Other factors: The age of the pigeon, the weather, the drag of the race, the position of the loft, all contribute to a pigeon’s racing performance. Also how long the pigeon is in the transporter, and whether or not it gets a drink, will affect it’s racing performance. Plus the one thing that no pigeon’s eye has any influence over :- how stiff the competition is! There may be many birds in a race with a so called ‘good eyesign’ but there will only be one winner.

The idea that a pigeon’s eye will predict whether it will breed winners is even more incredulous. Practice tells us that even breeding from pigeons with a history of wins does not guarantee that they will breed winners. So anyone who thinks a pigeon’s eye would be a better predictor than previous performance is just living a fantasy.

I used to become irritated at the insistence of the pigeon press to print close-ups of a winning pigeon’s eye, some journals even put the close-ups on the front cover, but I have since realised that this has done us all a favour. Just look back at all the eyes ever printed of previous champions you will notice one thing. They are all different! No one eye is the same. They could almost be used like fingerprints are today to identify individuals. One particular champion recently published had the worst so called ‘racing’ eyesign I’d ever seen. Just look at it (Racing Pigeon Pictorial March 99 No.350 Page 39). In eyesign terms the eyesign is a complete mess. The eye has a diffuse red brown iris completely broken at the front by large gashes of black that run against the grain of the underlying colour. The pupil is an asymmetric ellipse! The outer circle is incomplete! And this is the clincher – it has NO visible circle of adaptation in fact the inner edge is jagged! And yet, this particular pigeon, called ‘De Slap’ was raced by Jef De Wilder.

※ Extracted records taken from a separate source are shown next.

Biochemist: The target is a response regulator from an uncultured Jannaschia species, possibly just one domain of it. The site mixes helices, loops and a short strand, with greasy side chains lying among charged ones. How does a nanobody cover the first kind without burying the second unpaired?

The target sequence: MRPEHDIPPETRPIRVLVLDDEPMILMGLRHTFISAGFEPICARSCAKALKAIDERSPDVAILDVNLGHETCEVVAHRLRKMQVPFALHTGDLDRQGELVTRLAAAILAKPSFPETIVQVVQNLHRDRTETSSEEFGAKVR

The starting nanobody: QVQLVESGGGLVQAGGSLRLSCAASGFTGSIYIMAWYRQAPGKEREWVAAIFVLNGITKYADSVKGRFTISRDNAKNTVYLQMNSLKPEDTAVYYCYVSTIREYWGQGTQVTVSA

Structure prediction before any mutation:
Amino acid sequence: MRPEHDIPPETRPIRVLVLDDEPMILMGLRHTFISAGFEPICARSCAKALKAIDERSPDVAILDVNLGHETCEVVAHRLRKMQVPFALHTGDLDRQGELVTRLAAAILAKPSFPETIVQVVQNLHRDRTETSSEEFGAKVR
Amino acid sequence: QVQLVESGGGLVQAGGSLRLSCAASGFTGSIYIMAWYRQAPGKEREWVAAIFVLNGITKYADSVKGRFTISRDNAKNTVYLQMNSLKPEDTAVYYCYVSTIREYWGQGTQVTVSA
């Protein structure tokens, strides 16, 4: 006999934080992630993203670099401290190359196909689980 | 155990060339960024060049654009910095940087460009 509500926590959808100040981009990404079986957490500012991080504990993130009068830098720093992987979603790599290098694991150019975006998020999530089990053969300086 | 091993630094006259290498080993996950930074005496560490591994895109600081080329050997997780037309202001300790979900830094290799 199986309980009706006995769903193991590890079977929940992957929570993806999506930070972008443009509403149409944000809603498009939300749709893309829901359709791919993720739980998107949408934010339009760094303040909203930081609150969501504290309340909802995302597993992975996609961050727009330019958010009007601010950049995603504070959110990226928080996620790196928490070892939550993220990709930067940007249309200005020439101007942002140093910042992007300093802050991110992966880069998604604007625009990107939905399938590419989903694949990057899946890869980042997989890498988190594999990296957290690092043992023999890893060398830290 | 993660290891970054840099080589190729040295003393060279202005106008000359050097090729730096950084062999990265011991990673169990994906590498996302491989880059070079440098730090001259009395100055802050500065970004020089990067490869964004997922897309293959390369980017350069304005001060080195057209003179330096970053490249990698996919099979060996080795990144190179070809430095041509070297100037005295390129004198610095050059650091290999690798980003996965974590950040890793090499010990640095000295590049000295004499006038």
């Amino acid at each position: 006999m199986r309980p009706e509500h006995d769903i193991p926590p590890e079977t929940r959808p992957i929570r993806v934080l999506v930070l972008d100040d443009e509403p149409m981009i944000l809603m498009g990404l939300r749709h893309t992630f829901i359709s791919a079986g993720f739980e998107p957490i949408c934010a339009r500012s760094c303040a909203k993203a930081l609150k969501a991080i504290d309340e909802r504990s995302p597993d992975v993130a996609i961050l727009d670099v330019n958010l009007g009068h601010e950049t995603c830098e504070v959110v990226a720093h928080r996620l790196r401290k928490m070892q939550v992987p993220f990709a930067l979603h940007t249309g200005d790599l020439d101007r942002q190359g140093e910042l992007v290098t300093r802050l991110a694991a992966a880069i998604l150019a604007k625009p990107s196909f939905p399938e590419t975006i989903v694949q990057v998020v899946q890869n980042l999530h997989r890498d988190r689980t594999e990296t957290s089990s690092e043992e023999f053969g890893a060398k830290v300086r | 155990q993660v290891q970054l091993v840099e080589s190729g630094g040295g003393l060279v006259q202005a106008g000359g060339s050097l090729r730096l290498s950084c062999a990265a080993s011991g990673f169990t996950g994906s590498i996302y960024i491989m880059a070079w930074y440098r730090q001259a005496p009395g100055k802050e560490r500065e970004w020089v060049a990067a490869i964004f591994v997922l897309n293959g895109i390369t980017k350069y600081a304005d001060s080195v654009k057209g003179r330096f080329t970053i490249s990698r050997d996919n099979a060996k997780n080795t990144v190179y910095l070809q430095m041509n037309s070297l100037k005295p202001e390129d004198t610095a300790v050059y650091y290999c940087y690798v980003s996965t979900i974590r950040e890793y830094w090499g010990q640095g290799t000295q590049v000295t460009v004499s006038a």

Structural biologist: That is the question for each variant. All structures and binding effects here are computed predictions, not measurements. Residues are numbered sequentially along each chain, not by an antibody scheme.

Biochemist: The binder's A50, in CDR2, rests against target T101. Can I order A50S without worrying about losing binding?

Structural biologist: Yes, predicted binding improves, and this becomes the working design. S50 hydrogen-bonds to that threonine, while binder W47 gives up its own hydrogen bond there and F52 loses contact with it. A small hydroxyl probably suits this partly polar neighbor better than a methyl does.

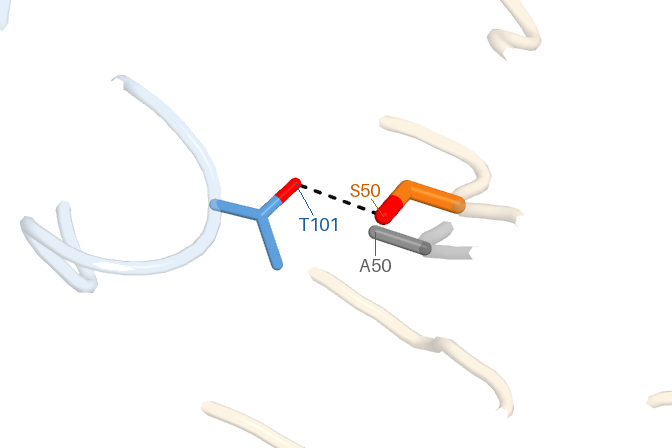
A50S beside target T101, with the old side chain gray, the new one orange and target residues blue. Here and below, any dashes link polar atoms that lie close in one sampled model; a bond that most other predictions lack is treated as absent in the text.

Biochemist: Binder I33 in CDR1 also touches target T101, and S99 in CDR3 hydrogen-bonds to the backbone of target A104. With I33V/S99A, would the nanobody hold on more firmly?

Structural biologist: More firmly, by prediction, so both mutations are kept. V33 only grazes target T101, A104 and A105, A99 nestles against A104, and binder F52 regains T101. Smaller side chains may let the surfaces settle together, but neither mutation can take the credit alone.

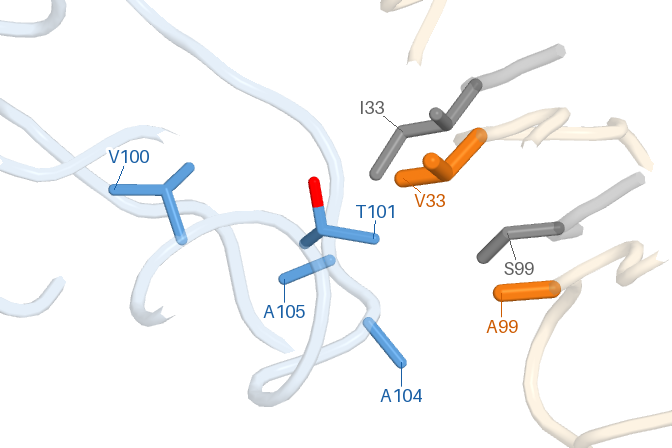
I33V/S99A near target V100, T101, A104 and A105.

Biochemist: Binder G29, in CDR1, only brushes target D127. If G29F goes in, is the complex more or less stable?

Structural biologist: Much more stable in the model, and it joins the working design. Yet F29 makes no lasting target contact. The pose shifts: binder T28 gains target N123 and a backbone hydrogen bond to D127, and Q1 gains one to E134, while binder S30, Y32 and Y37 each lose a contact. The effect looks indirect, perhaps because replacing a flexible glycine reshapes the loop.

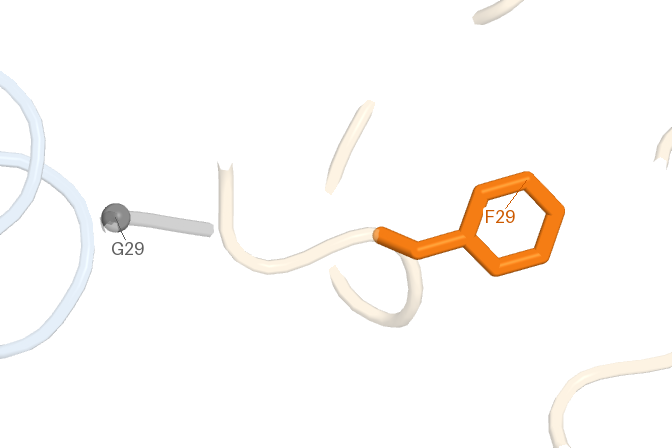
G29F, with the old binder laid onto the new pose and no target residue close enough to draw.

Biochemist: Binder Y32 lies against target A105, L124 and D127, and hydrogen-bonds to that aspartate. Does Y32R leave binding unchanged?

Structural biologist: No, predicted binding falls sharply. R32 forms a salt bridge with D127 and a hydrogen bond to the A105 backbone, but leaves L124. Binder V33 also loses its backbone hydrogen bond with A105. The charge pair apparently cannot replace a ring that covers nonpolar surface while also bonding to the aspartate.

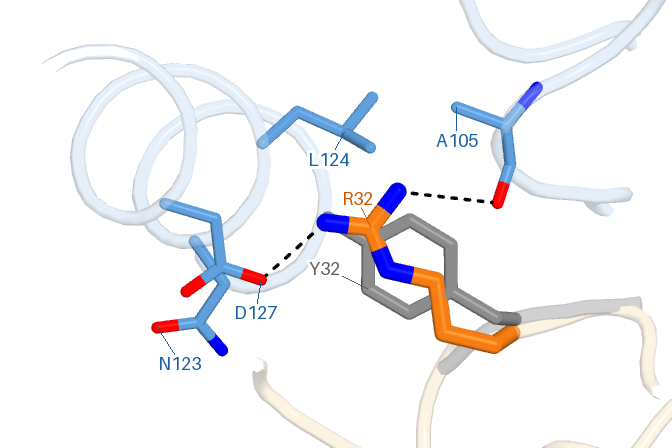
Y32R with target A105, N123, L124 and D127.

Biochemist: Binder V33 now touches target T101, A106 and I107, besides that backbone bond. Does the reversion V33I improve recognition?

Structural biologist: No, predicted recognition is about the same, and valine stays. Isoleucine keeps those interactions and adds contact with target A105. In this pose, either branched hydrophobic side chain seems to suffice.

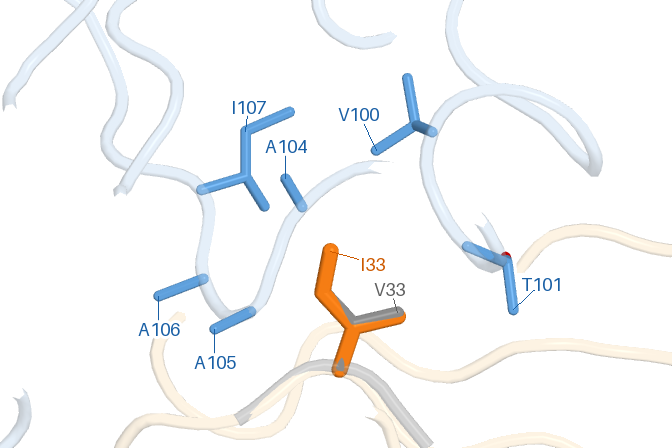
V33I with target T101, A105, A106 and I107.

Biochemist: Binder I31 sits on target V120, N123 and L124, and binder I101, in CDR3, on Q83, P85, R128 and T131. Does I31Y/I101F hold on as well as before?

It won the National From Limoges 1997 21,776 birds and just for good measure won 1st Provincial from Chateauroux 2,744 birds a month later. It’s a good job Jef isn’t an eyesign man or he would have immediately outed the pigeon as a youngster.

Another example that illustrates why eyesign is rubbish can be seen in the same journal on page 14. There is a fabulous photograph of Dennys Boy, 1st Open SMT Combine from Sennen Cove for Vic Johnson and yes there is a picture of his eyesign……both of them……this pigeon has two completely different eyes, and in eyesign terms neither of them is a particularly spectacular racing eye.

So what were the origins of eyesign theory? To find out I dug deep into pigeon literature. I had to go back 55 years to The Homing World Stud Book of 1945. It was nearing the end of the second world war. On page 27 there is an article entitled ‘The Eye’, unfortunately the author’s name was not even mentioned. But within this 3-page article are some key remarks. I quote:-

‘In the pigeon world the eye was formerly used to name the strain or variety of bird from which any particular pigeon was descended. The Antwerps had this kind of eye; the Smerles had that kind; the Carrier had another kind and so on. But all these characteristics have been lost in the maelstrom of mixed breeding, breeding without understanding, to get the perfect racing pigeon. Now the original characteristics have become almost inextricably muddled.’ The author goes on:- ‘The conglomeration of types and strains became so great that it was almost impossible to sort out these old originals and few fanciers regard the eye theory with any seriousness.’

So there you have it, even 55 years ago eyesign had been abandoned. But you can see from these early writings just how the eye theory came about. All the early strains, when kept pure, had characteristic eye types and colours. It was from these early strains that the current racing strains originated but as the author stated, by interbreeding these early strains Eyesign, or more correctly Eyetype has been lost.

So what is the future of eyesign? Well I think that it will be with us for a long time yet. It’s appeal will be to play on peoples curiosity, particularly those wanting a short-cut to producing winners. This curiosity will be fired by the commercial drive to sell videos and books on the subject and by isolated, unconfirmed, anecdotal accounts by evangelists, claiming of the miraculous predictions that can be made using eyesign.


And after all this we will still fail to realise that the only purpose of a pigeons eye is to see with!